KAYLEE LINDENMUTH / SENTINEL PHOTO - A pair of collapsed row homes on Ogden Street in Girardville on May 10, 2019.

By Kaylee Lindenmuth

GIRARDVILLE – The front of a pair row homes in Girardville collapsed overnight, closing a portion of sidewalk on Ogden Street, and the borough is hoping to take down the set of four soon.

According to Girardville Fire Chief Frank Zangari, the front of 15 East Ogden Street came down around 2:00am early Friday morning.

“The municipality responded quickly to take care of safety measures,” said Zangari. 

​No injuries were reported, and both homes were abandoned.

Crews taped off the remains of the building, and the borough will need to decide next steps in the near future. Borough council president Rob Krick said the borough is looking into the cost of an emergency demolition, and hopes to take action by the end of next week.

​”I think it’s pretty clear we’re going to have to take some action,” said Krick. “We’re probably going to take four of them down.”

KAYLEE LINDENMUTH / SENTINEL FILE PHOTO – Paul Macknosky, left, director of the DCED northeast regional office, speaks to Girardville council president Rob Krick, right, about blighted properties on Ogden Street on July 30, 2018. The homes at the center of the photo collapsed on May 10, 2019.

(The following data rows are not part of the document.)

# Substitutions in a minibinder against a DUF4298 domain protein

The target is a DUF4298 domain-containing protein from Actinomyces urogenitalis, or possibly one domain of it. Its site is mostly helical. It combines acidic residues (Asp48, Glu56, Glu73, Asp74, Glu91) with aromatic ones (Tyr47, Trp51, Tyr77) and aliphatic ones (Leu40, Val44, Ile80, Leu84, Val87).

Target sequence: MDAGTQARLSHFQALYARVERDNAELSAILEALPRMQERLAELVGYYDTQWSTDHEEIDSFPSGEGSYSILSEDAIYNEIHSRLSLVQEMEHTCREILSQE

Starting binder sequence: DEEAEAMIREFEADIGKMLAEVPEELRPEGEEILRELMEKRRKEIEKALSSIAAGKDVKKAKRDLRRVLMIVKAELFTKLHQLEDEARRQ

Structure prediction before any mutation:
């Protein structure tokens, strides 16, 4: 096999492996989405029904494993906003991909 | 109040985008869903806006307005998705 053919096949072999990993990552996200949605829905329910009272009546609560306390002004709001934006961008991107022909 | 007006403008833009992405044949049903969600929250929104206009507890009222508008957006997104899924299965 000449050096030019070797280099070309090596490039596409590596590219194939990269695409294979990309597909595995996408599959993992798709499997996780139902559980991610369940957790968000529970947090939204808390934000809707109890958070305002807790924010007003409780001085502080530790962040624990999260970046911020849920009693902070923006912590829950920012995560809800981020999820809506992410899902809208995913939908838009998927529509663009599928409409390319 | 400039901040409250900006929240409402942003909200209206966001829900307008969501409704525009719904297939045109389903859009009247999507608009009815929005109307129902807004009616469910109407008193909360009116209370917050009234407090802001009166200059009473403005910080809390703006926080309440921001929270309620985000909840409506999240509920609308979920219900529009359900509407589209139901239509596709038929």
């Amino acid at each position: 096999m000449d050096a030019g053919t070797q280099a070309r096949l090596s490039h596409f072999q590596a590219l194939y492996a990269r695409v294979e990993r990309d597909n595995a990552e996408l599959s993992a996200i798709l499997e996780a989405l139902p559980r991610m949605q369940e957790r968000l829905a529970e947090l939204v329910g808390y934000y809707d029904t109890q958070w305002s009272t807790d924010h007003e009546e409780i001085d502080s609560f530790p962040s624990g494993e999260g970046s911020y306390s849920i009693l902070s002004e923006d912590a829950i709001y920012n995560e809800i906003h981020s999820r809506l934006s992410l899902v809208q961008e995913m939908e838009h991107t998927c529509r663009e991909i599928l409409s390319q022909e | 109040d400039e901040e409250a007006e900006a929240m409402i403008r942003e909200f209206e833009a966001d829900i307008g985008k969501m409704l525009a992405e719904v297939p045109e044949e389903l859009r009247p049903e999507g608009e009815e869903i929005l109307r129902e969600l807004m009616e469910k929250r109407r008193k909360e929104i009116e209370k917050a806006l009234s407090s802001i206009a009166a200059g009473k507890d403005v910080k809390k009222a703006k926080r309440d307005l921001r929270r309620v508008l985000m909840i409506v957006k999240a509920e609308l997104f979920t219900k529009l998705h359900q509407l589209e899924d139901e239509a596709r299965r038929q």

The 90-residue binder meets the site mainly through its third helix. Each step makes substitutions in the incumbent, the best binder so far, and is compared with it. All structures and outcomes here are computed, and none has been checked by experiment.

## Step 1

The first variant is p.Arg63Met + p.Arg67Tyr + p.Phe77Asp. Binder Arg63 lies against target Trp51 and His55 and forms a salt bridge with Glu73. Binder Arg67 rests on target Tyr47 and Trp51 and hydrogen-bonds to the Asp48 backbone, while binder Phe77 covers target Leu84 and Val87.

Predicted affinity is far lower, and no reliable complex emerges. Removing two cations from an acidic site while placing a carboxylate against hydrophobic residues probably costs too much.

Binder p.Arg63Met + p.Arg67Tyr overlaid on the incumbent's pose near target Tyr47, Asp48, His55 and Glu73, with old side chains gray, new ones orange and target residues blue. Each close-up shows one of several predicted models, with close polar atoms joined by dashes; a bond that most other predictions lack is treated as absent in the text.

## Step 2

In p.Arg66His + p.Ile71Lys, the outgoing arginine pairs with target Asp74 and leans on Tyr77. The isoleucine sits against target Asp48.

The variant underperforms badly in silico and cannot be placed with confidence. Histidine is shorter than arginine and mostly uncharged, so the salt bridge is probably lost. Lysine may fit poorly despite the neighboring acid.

The collapse is the second in just over two weeks in the borough, the prior occurring on West Main Street. The block of row homes in Ogden Street has also been a key issue in the borough’s fight against blight. As of last summer, all but four homes in the row were abandoned. Krick, then, spoke about the row during a blight committee tour of town last July.

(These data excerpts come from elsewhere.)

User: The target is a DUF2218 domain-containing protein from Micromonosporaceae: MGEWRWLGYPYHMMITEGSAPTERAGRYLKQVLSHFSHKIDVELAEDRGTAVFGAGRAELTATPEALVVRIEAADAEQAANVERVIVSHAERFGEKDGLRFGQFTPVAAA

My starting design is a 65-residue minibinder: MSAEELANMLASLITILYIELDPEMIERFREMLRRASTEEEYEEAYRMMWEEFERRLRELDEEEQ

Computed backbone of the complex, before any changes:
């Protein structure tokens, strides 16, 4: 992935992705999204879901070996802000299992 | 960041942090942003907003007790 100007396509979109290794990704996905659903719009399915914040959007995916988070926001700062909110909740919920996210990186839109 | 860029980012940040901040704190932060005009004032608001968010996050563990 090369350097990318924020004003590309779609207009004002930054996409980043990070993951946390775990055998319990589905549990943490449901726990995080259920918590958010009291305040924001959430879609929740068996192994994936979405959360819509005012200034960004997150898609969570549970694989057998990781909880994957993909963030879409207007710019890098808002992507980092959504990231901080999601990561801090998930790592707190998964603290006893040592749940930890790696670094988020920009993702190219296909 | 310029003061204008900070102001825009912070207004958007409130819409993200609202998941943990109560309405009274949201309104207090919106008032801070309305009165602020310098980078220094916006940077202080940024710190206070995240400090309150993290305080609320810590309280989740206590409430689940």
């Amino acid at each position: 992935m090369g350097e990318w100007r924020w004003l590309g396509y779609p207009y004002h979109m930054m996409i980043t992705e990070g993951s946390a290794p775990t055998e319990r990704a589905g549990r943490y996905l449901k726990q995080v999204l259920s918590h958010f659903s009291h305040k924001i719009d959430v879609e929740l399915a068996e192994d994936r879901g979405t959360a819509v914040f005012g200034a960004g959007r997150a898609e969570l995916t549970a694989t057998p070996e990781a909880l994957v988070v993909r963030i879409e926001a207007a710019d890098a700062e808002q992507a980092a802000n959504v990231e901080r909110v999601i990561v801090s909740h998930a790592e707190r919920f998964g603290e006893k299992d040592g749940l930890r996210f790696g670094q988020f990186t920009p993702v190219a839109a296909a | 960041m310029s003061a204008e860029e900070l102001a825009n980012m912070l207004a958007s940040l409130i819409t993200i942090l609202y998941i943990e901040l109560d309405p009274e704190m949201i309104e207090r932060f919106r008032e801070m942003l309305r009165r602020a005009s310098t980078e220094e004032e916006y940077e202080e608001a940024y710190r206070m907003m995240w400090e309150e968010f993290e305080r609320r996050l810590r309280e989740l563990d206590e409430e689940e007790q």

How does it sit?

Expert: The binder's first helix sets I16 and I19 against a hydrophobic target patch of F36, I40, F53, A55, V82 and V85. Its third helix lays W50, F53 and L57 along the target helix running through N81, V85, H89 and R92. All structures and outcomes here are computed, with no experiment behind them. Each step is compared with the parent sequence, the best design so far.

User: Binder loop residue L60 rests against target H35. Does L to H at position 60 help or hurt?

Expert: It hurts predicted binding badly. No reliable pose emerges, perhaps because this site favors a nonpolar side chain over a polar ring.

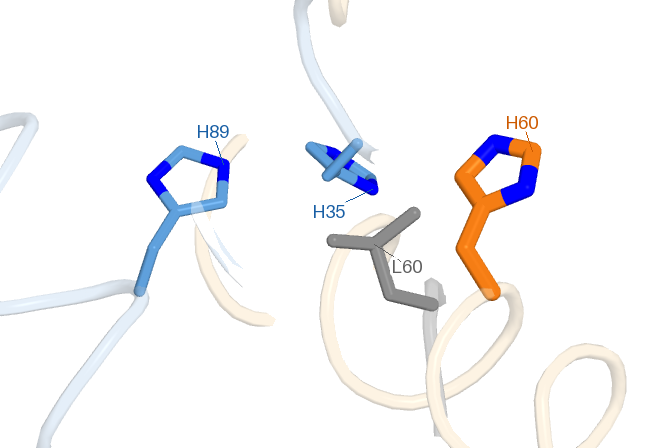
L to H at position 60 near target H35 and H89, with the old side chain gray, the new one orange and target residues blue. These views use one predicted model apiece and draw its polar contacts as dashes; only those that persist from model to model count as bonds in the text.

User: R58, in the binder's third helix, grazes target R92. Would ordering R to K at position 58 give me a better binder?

“We have to come up with strategies, like on Ogden Street where we have a group of blighted properties, we’ve got to be able to try to get ahold of them and own all of them, so that the demo project can make sense and we can take down about eight houses,” Krick said then. A week after that blight committee meeting, Krick, Senator David G. Argall, and a group from the Department of Community and Economic Development visited the properties.

The cost of a building demolition can range from $10,000 to $80,000 or more, a cost local borough’s aren’t prepared to absorb. The Main Street demolition cost the borough $20,000, Krick said.